There are several strengths to our study. To our knowledge, this is the first utility-based survey to obtain quantitative benefit–risk data on the value of a diagnosis for parents of children with rare diseases. Given our comprehensive recruitment strategy, we were able to capture respondents from every province and territory across Canada, whose children have a wide range of rare diseases. As such, our results may be generalizable to the broader pediatric rare disease population in Canada.
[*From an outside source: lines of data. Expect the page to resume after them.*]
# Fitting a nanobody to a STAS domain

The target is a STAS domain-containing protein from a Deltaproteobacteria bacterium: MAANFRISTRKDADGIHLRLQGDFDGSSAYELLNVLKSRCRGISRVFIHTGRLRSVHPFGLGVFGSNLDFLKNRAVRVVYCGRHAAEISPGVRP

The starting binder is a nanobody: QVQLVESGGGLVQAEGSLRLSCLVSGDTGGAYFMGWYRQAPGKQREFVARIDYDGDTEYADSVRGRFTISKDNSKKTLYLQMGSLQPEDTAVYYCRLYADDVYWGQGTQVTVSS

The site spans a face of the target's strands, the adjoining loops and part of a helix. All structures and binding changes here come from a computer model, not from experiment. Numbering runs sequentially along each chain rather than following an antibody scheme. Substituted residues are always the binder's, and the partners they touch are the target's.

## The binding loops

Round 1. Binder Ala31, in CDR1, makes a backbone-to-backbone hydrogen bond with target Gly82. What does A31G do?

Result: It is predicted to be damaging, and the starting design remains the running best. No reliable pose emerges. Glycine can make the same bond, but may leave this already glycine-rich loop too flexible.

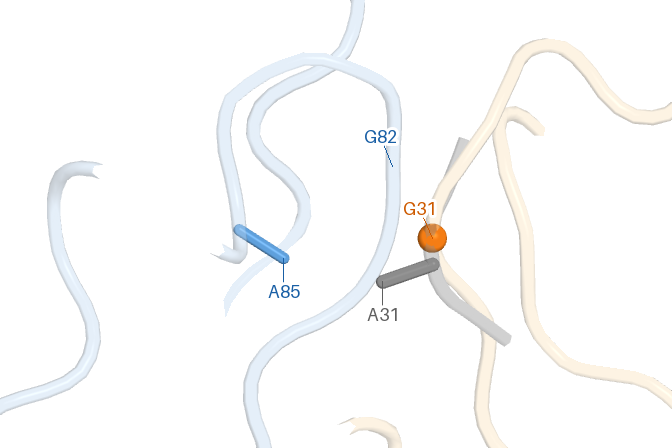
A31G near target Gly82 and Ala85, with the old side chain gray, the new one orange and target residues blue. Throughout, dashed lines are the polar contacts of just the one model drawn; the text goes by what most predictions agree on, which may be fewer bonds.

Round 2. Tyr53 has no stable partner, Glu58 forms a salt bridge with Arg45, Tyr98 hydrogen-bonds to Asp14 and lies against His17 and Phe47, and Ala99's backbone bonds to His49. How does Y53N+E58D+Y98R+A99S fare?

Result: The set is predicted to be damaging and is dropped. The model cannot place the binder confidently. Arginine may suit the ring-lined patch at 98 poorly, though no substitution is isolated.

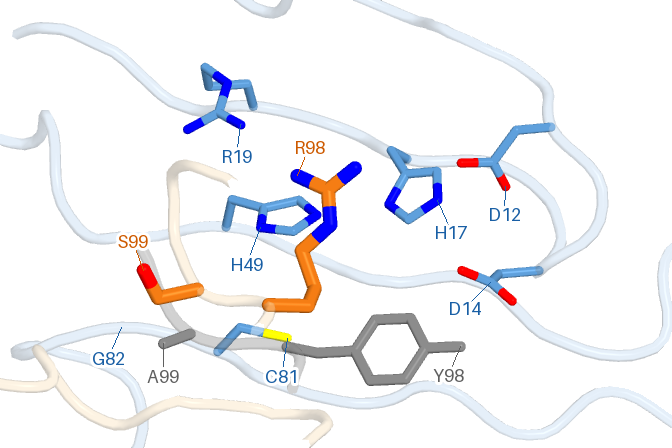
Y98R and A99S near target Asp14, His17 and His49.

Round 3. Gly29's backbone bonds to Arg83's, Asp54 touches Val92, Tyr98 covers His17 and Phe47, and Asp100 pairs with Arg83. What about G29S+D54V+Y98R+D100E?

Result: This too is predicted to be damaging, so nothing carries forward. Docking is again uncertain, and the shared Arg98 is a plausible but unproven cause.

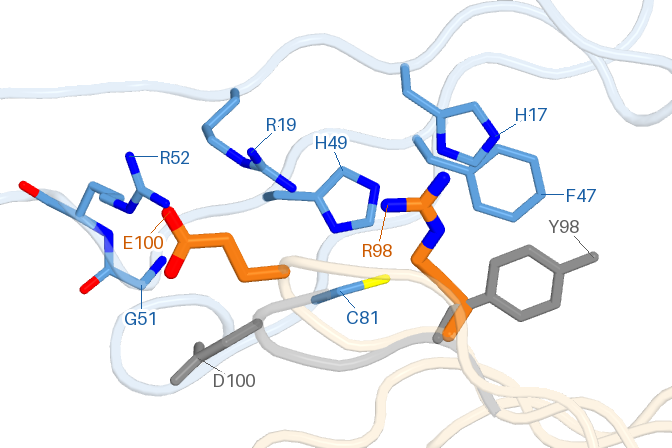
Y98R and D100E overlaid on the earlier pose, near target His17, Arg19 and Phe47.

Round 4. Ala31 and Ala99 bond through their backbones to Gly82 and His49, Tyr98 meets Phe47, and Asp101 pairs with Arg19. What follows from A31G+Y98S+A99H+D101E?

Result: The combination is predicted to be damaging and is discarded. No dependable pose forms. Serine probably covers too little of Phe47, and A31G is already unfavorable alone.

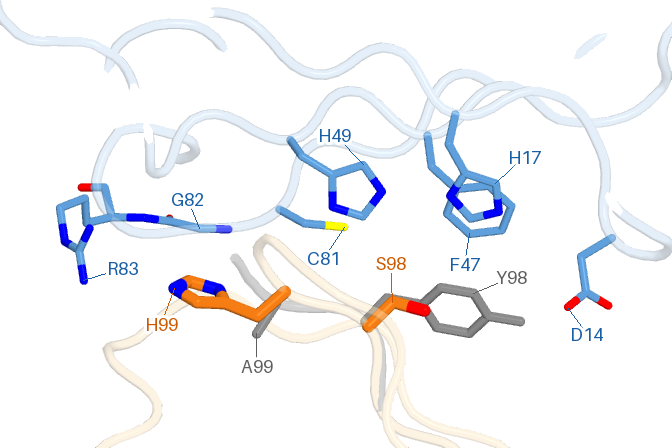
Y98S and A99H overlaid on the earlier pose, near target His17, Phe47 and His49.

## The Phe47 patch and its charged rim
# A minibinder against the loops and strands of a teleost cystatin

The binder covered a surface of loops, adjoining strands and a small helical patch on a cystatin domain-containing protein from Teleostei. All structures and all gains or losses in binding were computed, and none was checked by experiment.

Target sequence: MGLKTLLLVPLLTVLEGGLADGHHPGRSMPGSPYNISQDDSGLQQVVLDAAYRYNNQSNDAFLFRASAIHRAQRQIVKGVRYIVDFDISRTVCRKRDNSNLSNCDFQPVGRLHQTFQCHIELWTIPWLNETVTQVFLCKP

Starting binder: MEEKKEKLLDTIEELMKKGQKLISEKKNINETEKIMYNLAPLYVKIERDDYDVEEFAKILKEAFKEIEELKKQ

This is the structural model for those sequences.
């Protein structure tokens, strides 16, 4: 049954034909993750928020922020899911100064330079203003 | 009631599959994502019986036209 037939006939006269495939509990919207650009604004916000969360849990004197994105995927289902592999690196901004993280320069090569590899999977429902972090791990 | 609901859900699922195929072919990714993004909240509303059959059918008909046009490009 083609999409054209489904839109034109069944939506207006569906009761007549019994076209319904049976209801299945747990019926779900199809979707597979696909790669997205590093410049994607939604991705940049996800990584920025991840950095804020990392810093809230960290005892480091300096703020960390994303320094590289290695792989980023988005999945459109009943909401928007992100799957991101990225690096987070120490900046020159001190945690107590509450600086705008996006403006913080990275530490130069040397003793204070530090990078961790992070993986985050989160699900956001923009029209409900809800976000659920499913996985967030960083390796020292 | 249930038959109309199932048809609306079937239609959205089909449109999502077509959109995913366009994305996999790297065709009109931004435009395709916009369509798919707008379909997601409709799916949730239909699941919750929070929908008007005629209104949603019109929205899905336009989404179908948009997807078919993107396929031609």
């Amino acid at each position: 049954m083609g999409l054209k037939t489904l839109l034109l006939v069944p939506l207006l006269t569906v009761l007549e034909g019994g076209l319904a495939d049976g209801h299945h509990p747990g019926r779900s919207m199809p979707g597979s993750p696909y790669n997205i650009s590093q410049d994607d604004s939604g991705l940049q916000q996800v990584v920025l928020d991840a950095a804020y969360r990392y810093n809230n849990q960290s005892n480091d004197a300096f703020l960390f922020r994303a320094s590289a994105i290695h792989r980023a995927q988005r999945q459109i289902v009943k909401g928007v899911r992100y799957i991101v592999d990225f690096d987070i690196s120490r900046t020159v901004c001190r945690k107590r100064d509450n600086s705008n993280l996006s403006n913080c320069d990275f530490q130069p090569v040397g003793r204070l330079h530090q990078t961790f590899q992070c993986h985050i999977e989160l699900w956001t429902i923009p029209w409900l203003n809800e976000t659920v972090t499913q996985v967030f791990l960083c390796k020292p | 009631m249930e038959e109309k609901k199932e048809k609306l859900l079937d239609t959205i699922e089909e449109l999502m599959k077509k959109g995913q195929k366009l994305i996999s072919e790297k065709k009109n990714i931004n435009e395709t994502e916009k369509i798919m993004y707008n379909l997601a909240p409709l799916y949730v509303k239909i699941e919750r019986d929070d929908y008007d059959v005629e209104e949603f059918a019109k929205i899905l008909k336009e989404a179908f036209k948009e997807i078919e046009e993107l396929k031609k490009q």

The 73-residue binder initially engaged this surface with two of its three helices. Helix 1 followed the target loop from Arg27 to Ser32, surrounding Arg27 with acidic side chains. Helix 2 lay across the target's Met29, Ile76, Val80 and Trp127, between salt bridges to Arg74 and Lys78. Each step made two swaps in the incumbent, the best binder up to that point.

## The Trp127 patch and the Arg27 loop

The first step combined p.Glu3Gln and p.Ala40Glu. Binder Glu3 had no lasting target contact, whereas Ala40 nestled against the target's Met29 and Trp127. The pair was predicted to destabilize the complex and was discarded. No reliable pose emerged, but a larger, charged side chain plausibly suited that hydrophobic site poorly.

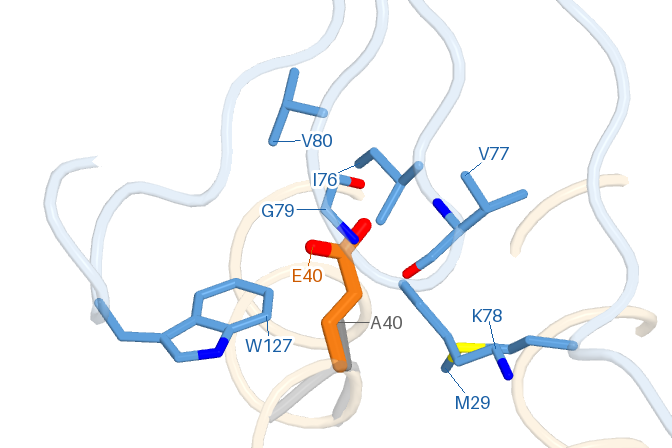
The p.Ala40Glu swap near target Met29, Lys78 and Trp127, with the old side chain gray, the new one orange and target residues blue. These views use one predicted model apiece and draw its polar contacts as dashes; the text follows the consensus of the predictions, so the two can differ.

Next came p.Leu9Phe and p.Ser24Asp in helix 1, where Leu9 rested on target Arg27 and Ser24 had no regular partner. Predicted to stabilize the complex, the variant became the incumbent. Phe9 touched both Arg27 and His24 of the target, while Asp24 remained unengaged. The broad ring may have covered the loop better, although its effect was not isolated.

Our results should be considered in the context of certain limitations. First, the DCE choice tasks were hypothetical and represent stated preferences rather than revealed preferences inferred from decisions actually made in practice. Additionally, the probability of diagnostic test uptake scenario comparisons were hypothetical and assumed the chance of a diagnosis was the same for all children, which may not be true in practice. All DCEs can be impacted by the use of simplifying heuristics by respondents. However, to what extent these affect external validity is unclear since similar choice behaviors are observed in practice. Second, we were unable to explore differences in preferences between individual diseases due to sample size. However, our model accounted for uncertainty and heterogeneity in preferences. Third, by recruiting through rare disease organizations, we may have captured parents who were more engaged in their child’s care than parents who are not part of these organizations. Our sample was also highly educated (>80% of respondents reporting postsecondary education) and may not be representative of the education level of all parents of children with rare diseases, so that our estimates of willingness to pay and the value of information may be overestimated. Lastly, by using social media we may have missed parents who do not have access to social media or a computer with Internet. However, we used a comprehensive recruitment approach at two sites and offered participants the option to complete the survey by paper. Previous research exploring the use of social media to conduct surveys in rare disease populations found that this method can be useful and faster for accessing large cohorts of rare disease patients or their families and caregivers, in addition to traditional recruitment methods.41

Timely access to ES has the potential to reduce the time to achieve a diagnosis and the costs associated with the diagnostic odyssey in patients with rare diseases. Before technologies like ES are incorporated routinely into care delivery for patients with rare diseases across Canada and more broadly, there must be a clear understanding of their value to patients and families.